INSTRUCTIONS FOR THE TASK
Everything from the first line of the entries below through the line holding "Structure prediction before" must be printed exactly as written.

RECORDS FOR PROCESSING
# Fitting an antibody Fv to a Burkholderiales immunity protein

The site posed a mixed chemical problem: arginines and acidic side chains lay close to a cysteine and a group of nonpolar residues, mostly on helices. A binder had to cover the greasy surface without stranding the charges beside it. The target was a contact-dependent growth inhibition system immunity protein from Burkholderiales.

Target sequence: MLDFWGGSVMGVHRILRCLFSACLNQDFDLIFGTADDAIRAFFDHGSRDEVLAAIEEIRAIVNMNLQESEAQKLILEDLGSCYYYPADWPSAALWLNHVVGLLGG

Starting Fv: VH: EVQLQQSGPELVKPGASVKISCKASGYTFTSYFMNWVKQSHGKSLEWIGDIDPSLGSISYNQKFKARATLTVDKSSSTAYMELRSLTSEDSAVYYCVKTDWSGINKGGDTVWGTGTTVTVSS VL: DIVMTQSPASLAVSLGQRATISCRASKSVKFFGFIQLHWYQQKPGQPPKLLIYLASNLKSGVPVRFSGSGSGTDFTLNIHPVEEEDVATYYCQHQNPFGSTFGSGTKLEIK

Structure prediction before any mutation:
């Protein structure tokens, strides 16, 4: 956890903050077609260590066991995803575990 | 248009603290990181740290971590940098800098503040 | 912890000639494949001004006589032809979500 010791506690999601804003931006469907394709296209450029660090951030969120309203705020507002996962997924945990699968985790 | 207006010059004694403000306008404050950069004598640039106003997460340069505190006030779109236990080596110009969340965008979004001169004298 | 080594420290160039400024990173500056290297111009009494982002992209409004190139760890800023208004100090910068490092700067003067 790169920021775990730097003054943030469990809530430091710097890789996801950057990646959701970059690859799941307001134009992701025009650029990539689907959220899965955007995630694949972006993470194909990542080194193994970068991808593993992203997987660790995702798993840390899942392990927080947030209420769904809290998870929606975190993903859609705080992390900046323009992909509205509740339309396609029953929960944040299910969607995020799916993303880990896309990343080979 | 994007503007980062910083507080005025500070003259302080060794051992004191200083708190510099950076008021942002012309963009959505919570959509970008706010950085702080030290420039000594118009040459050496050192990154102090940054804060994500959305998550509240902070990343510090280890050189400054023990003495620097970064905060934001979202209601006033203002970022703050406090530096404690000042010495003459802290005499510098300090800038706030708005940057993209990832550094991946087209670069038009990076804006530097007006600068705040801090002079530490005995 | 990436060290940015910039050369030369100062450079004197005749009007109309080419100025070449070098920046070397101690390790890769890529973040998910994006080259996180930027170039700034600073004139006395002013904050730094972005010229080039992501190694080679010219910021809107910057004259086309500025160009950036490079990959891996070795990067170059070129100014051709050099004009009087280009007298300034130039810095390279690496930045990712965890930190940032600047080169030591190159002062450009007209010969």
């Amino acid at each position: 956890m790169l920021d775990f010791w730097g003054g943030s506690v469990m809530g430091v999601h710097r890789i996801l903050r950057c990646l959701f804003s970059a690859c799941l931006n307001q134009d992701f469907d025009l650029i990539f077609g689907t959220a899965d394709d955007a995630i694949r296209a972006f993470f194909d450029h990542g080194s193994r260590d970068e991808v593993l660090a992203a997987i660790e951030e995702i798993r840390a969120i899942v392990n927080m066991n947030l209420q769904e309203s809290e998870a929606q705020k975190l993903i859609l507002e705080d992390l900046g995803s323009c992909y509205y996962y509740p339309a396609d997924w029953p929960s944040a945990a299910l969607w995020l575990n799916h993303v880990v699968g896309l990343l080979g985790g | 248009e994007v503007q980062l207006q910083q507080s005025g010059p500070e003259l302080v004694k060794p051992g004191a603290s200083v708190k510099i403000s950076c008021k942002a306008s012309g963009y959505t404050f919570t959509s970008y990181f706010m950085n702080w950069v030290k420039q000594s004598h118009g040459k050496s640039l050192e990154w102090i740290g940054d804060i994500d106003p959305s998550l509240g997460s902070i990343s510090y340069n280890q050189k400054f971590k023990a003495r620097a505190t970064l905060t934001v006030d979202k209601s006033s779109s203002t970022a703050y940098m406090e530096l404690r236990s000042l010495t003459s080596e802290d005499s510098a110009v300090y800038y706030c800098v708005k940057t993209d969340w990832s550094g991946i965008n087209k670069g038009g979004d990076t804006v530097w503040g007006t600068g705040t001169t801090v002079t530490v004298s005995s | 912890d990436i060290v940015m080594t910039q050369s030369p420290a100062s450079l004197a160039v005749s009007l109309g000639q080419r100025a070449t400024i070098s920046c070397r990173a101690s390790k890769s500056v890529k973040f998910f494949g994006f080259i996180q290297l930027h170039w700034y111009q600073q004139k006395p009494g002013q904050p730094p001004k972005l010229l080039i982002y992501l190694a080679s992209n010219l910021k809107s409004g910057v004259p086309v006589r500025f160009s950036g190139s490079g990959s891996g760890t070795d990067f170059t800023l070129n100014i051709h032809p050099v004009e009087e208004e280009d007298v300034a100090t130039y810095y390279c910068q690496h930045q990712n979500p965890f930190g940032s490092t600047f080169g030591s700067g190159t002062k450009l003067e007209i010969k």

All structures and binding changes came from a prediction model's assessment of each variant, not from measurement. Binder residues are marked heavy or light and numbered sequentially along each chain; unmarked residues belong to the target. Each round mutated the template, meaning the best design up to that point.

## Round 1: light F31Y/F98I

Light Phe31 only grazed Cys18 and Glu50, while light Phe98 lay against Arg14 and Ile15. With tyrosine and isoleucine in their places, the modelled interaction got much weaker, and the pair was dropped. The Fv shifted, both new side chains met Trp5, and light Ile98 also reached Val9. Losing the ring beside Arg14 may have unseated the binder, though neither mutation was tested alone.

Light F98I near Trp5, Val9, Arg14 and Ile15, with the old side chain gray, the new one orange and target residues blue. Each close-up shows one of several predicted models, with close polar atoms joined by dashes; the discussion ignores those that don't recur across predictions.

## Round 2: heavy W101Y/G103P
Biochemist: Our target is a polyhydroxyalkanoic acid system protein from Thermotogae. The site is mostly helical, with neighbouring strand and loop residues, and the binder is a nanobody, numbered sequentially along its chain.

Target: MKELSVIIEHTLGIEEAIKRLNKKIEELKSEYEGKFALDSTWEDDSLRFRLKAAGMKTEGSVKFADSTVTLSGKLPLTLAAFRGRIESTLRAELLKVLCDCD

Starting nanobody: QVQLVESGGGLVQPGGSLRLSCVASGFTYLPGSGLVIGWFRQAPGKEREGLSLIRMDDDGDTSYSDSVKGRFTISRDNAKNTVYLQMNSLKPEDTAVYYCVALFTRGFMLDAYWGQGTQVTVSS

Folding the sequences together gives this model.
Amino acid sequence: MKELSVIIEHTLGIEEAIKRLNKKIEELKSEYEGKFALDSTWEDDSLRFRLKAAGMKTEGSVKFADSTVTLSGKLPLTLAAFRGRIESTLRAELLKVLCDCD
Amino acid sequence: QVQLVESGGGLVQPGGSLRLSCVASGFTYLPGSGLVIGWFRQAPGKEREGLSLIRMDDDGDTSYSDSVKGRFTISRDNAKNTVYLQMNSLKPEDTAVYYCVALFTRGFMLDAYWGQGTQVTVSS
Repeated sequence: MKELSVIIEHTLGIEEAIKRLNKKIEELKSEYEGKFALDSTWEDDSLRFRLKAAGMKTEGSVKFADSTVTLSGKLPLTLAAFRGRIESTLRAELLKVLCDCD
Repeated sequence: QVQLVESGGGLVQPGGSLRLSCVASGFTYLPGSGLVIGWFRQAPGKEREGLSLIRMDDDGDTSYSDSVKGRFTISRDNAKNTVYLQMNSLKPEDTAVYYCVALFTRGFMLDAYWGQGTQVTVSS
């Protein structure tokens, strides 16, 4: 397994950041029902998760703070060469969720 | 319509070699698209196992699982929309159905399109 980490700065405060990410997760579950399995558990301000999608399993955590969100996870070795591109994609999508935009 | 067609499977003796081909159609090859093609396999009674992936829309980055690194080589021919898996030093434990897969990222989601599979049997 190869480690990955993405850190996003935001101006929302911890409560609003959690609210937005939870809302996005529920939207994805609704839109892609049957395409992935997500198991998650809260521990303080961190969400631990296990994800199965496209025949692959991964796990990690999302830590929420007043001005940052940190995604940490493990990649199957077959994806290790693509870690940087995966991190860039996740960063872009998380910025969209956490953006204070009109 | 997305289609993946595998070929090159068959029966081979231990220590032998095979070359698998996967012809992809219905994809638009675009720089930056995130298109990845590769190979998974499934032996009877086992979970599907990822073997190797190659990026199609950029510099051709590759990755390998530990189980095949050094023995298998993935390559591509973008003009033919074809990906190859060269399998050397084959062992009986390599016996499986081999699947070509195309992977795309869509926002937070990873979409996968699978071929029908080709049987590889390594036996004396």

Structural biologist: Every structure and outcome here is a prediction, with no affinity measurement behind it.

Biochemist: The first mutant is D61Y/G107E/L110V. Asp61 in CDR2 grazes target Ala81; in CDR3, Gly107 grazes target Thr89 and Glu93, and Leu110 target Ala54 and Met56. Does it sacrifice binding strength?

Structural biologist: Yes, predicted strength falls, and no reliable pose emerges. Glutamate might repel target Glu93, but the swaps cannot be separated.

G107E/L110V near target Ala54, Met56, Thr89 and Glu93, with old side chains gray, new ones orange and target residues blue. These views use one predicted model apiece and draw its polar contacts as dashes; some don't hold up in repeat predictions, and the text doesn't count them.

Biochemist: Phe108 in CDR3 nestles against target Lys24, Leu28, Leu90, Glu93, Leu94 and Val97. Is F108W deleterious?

WRITTEN RESPONSE
# Fitting an antibody Fv to a Burkholderiales immunity protein

The site posed a mixed chemical problem: arginines and acidic side chains lay close to a cysteine and a group of nonpolar residues, mostly on helices. A binder had to cover the greasy surface without stranding the charges beside it. The target was a contact-dependent growth inhibition system immunity protein from Burkholderiales.

Target sequence: MLDFWGGSVMGVHRILRCLFSACLNQDFDLIFGTADDAIRAFFDHGSRDEVLAAIEEIRAIVNMNLQESEAQKLILEDLGSCYYYPADWPSAALWLNHVVGLLGG

Starting Fv: VH: EVQLQQSGPELVKPGASVKISCKASGYTFTSYFMNWVKQSHGKSLEWIGDIDPSLGSISYNQKFKARATLTVDKSSSTAYMELRSLTSEDSAVYYCVKTDWSGINKGGDTVWGTGTTVTVSS VL: DIVMTQSPASLAVSLGQRATISCRASKSVKFFGFIQLHWYQQKPGQPPKLLIYLASNLKSGVPVRFSGSGSGTDFTLNIHPVEEEDVATYYCQHQNPFGSTFGSGTKLEIK

Structure prediction before any mutation:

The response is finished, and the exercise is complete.